UBC researchers have used new fabrication techniques to develop a microfluidic platform able to monitor how individual cells respond to varying biochemical environments on an unprecedented scale.

Applying techniques used to manufacture integrated electronic circuits, assistant professor Carl Hansen and colleagues have developed a programmable micro-scale cell trap and imaging platform capable of analyzing over 256 simultaneous time-lapsed living cell experiments.

"The combination of throughput—the number of individual cells we can isolate—and programmable, precision control over the environment around the cell, allows for unique studies of how cells process changing stimuli to make decisions," says Hansen, with the UBC Center for High-Throughput Biology and Department of Physics and Astronomy.

Over 12 hours, the system was is able to monitor the reaction of thousands of individual cells to 32 unique environmental conditions, resulting in raw data consisting of 50,000 images. The results were published this week in the Proceedings of the National Academy of Sciences.

"The ability to generate large-scale data sets on single cells will allow the development and testing of quantitative models of cellular decision-making, with implications to understanding basic biology and ultimately disease."

Each cell within an organism carries the same genetic information that governs growth, development and differentiation. However, cells adapt to their environment by selecting the correct subset of genes to express in response to environmental cues in a complex process called signalling. The large number of environmental cues and genetic differences that need to be isolated and measured to study cell signalling has proven very difficult to recreate and capture in the lab.

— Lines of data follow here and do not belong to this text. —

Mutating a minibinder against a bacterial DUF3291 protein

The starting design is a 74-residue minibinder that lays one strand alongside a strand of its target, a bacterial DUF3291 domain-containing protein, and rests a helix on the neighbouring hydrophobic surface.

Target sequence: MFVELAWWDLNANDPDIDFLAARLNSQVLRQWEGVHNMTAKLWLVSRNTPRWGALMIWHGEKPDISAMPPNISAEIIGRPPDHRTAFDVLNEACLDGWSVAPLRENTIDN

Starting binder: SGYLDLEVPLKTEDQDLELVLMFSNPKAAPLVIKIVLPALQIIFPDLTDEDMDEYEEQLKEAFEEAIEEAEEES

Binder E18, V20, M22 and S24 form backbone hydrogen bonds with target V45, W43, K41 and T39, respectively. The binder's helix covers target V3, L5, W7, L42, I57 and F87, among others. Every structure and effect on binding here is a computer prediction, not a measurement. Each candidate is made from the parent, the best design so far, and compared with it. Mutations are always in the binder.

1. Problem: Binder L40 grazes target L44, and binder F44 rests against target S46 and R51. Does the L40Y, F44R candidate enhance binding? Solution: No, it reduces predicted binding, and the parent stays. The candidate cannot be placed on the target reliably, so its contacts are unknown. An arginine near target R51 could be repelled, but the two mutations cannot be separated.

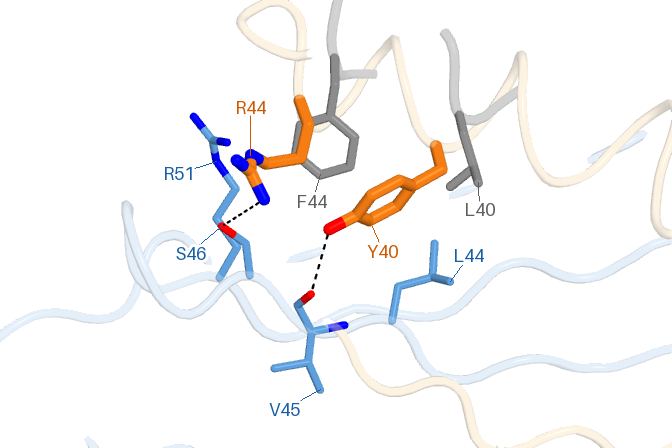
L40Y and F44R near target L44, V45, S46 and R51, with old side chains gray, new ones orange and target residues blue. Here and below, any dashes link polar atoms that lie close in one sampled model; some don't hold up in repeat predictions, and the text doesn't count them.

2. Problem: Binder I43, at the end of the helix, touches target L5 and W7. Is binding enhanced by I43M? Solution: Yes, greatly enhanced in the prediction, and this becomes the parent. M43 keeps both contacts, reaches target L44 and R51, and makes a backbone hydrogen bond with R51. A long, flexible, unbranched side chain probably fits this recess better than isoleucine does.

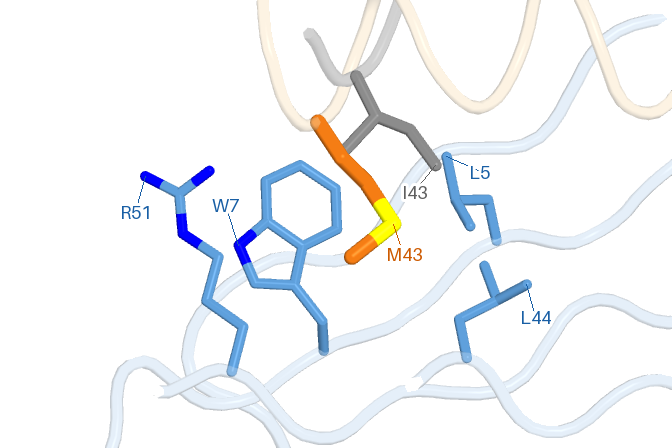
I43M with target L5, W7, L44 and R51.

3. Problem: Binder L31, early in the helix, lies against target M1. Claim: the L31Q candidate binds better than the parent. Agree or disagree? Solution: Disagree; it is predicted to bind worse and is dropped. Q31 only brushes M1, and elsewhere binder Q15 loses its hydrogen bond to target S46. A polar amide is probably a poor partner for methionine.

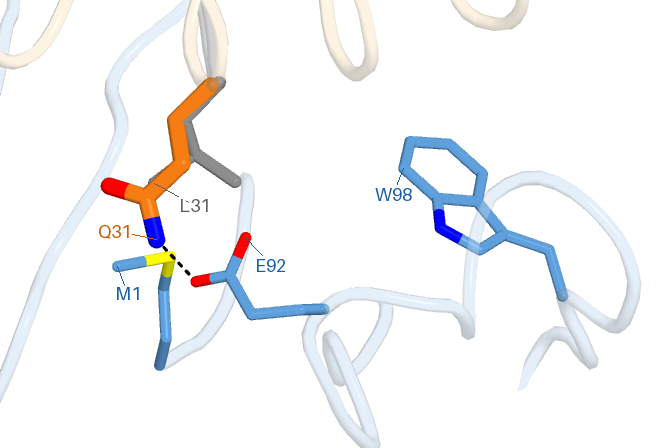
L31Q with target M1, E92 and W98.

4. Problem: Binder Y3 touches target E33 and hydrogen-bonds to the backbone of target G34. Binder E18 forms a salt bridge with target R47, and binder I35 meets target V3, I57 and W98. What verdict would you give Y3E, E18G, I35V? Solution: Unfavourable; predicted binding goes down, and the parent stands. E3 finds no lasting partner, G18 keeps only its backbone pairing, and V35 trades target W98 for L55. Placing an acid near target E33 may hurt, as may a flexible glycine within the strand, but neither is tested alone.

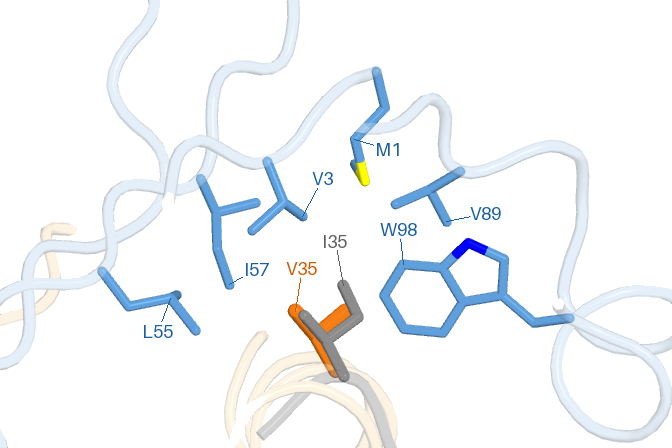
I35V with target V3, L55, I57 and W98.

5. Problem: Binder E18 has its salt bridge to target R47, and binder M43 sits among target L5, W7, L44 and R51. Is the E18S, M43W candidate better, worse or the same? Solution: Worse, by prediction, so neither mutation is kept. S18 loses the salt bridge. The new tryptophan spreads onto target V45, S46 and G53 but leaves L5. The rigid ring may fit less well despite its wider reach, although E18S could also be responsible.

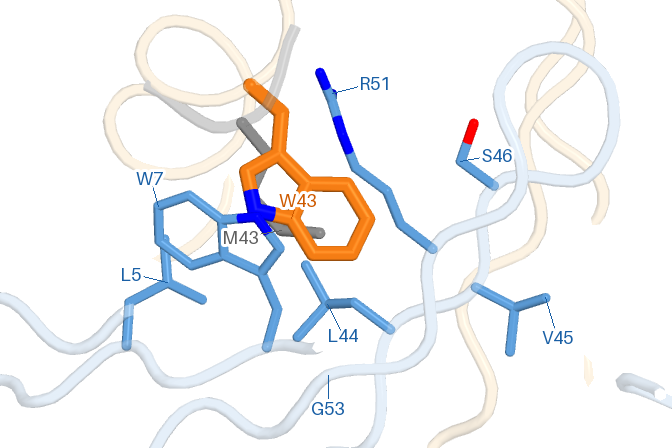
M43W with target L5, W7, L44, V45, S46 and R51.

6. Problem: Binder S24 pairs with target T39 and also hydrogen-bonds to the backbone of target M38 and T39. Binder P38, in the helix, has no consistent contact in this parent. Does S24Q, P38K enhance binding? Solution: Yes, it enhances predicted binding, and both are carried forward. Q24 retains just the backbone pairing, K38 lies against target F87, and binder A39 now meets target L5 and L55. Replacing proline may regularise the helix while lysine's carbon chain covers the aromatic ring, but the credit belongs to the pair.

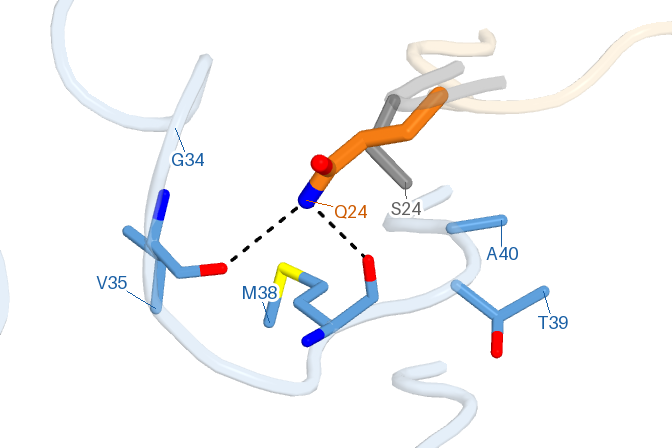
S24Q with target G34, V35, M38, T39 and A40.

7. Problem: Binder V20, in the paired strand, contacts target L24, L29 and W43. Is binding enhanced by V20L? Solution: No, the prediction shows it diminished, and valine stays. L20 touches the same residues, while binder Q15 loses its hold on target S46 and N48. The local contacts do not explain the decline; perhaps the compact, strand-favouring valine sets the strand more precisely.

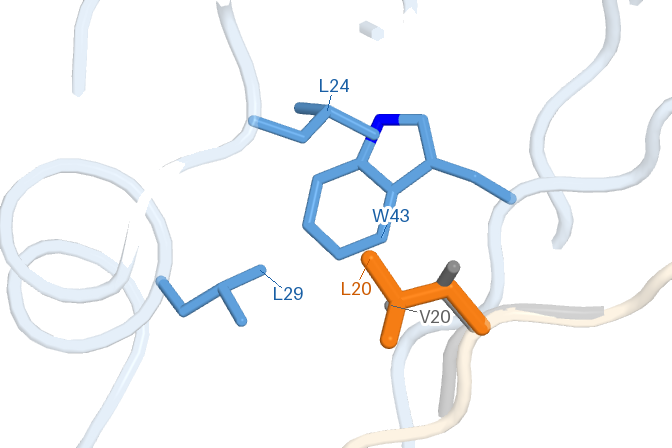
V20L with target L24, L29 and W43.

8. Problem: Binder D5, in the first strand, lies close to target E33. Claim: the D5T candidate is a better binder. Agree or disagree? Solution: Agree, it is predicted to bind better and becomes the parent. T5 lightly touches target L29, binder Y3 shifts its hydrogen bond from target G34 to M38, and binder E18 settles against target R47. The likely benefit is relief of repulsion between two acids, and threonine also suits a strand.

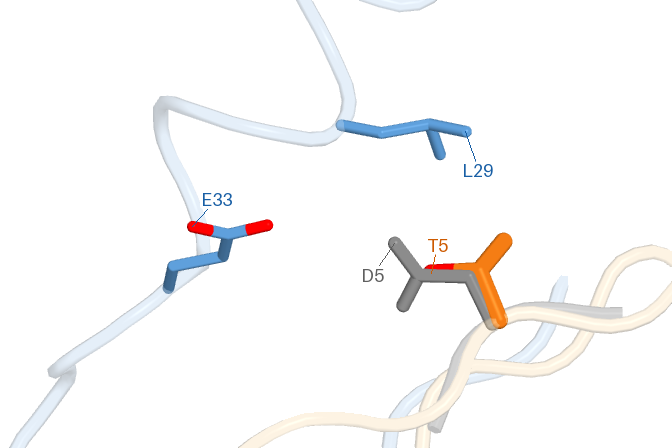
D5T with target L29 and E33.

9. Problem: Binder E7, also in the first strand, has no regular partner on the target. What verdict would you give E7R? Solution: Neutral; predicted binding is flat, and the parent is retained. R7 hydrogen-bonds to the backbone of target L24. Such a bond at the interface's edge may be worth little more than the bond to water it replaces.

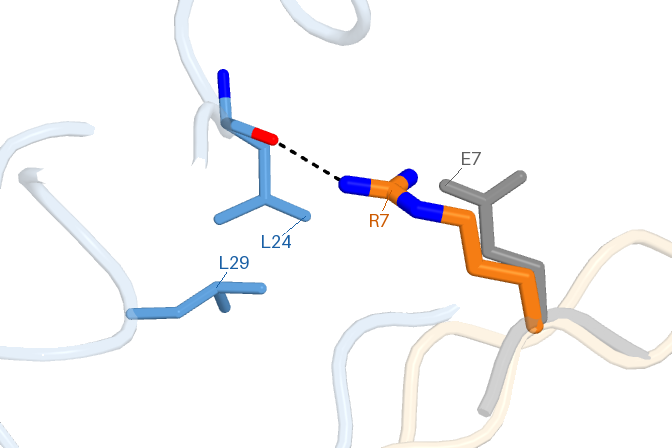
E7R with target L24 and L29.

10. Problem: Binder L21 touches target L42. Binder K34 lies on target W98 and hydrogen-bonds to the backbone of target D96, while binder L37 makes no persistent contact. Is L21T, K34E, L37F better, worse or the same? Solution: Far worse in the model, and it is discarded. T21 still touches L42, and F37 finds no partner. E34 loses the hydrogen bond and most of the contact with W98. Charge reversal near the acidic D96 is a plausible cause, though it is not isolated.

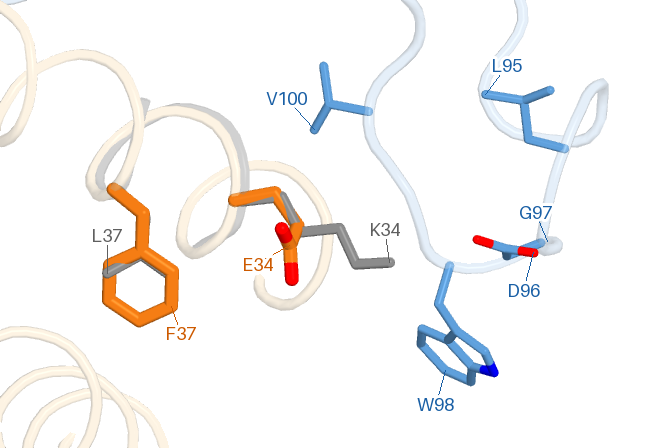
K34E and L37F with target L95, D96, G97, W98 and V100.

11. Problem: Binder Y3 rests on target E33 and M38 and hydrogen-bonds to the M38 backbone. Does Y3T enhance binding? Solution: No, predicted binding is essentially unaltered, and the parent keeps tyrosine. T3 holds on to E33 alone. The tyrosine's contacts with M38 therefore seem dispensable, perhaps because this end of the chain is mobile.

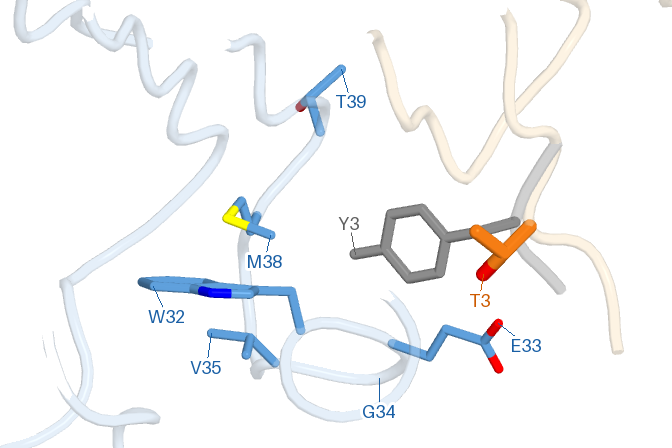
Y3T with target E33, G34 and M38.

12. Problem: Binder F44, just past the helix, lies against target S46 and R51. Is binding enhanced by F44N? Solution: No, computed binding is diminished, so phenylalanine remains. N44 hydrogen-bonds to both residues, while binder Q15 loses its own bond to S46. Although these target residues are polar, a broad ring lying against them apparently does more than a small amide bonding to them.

A particular challenge in such studies is the ever present heterogeneity that exists between seemingly identical cells, a feature that is lost in ensemble measurements that average over thousands to millions of cells. Single cell techniques are thus crucial to understanding the biology. Working with colleagues at Seattle's Institute for Systems Biology, Hansen developed a device that exploits lithographic techniques used to make integrated electronic circuits and new methods in micro-fabrication. They used the 'high-throughput' imaging platform to analyze the response of eight strains of yeast to 32 dynamically changing simulation conditions. This new type of analysis revealed new effects of cellular network memory that had been undetected by conventional methods.

In the long run, microscale methods for the miniaturization and parallelization of biological measurements have potential to enable a wide range of cost effective measurements with applications ranging from fundamental biology to medical diagnostics and drug discovery.

This new type of analysis revealed new effects of cellular network memory that had been undetected by conventional methods.